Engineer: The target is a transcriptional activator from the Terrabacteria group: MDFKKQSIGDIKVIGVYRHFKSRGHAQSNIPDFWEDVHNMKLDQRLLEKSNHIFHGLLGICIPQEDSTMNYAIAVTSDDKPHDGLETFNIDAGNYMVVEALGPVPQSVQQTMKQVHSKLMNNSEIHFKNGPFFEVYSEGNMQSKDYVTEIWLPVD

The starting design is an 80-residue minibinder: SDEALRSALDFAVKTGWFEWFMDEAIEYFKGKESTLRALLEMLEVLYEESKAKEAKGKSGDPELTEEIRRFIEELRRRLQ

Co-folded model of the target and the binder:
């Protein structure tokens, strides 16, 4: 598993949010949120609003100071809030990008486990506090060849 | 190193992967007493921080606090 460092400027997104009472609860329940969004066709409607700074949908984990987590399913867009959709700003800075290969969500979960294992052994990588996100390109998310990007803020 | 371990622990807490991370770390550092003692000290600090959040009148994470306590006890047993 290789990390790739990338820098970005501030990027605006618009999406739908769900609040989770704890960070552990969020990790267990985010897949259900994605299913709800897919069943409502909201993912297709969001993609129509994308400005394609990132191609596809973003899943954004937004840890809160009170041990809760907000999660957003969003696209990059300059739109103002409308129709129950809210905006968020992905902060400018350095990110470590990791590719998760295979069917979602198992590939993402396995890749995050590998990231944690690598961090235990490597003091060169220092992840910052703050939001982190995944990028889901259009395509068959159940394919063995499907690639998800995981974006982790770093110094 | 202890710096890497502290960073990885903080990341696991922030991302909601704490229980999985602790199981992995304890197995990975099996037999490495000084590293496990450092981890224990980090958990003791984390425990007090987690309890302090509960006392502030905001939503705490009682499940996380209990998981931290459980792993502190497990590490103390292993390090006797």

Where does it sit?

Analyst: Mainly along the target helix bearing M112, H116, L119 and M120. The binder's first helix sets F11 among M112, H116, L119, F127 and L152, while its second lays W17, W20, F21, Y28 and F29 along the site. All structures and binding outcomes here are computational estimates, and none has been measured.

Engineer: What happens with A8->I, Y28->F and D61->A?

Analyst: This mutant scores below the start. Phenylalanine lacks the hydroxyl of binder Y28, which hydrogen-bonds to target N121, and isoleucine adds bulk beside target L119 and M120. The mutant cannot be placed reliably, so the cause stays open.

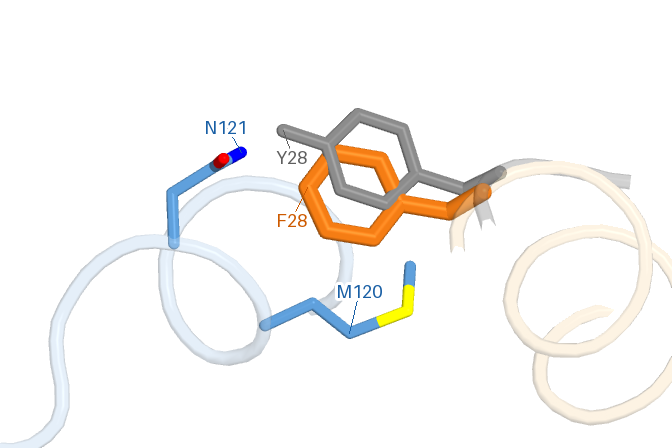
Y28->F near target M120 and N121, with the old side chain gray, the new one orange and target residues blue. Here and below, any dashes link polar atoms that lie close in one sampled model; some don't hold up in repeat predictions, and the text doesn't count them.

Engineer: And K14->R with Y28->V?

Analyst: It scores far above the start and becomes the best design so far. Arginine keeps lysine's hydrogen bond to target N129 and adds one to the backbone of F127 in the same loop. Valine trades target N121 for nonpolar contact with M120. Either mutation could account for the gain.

******

- GOAL OF THE EXERCISE
Leave the images out as you retype each line of the material exactly.

- RESPONSE FOR THIS EXERCISE
Engineer: The target is a transcriptional activator from the Terrabacteria group: MDFKKQSIGDIKVIGVYRHFKSRGHAQSNIPDFWEDVHNMKLDQRLLEKSNHIFHGLLGICIPQEDSTMNYAIAVTSDDKPHDGLETFNIDAGNYMVVEALGPVPQSVQQTMKQVHSKLMNNSEIHFKNGPFFEVYSEGNMQSKDYVTEIWLPVD

The starting design is an 80-residue minibinder: SDEALRSALDFAVKTGWFEWFMDEAIEYFKGKESTLRALLEMLEVLYEESKAKEAKGKSGDPELTEEIRRFIEELRRRLQ

Co-folded model of the target and the binder:
């Protein structure tokens, strides 16, 4: 598993949010949120609003100071809030990008486990506090060849 | 190193992967007493921080606090 460092400027997104009472609860329940969004066709409607700074949908984990987590399913867009959709700003800075290969969500979960294992052994990588996100390109998310990007803020 | 371990622990807490991370770390550092003692000290600090959040009148994470306590006890047993 290789990390790739990338820098970005501030990027605006618009999406739908769900609040989770704890960070552990969020990790267990985010897949259900994605299913709800897919069943409502909201993912297709969001993609129509994308400005394609990132191609596809973003899943954004937004840890809160009170041990809760907000999660957003969003696209990059300059739109103002409308129709129950809210905006968020992905902060400018350095990110470590990791590719998760295979069917979602198992590939993402396995890749995050590998990231944690690598961090235990490597003091060169220092992840910052703050939001982190995944990028889901259009395509068959159940394919063995499907690639998800995981974006982790770093110094 | 202890710096890497502290960073990885903080990341696991922030991302909601704490229980999985602790199981992995304890197995990975099996037999490495000084590293496990450092981890224990980090958990003791984390425990007090987690309890302090509960006392502030905001939503705490009682499940996380209990998981931290459980792993502190497990590490103390292993390090006797």

Where does it sit?

Analyst: Mainly along the target helix bearing M112, H116, L119 and M120. The binder's first helix sets F11 among M112, H116, L119, F127 and L152, while its second lays W17, W20, F21, Y28 and F29 along the site. All structures and binding outcomes here are computational estimates, and none has been measured.

Engineer: What happens with A8->I, Y28->F and D61->A?

Analyst: This mutant scores below the start. Phenylalanine lacks the hydroxyl of binder Y28, which hydrogen-bonds to target N121, and isoleucine adds bulk beside target L119 and M120. The mutant cannot be placed reliably, so the cause stays open.

Y28->F near target M120 and N121, with the old side chain gray, the new one orange and target residues blue. Here and below, any dashes link polar atoms that lie close in one sampled model; some don't hold up in repeat predictions, and the text doesn't count them.

Engineer: And K14->R with Y28->V?

Analyst: It scores far above the start and becomes the best design so far. Arginine keeps lysine's hydrogen bond to target N129 and adds one to the backbone of F127 in the same loop. Valine trades target N121 for nonpolar contact with M120. Either mutation could account for the gain.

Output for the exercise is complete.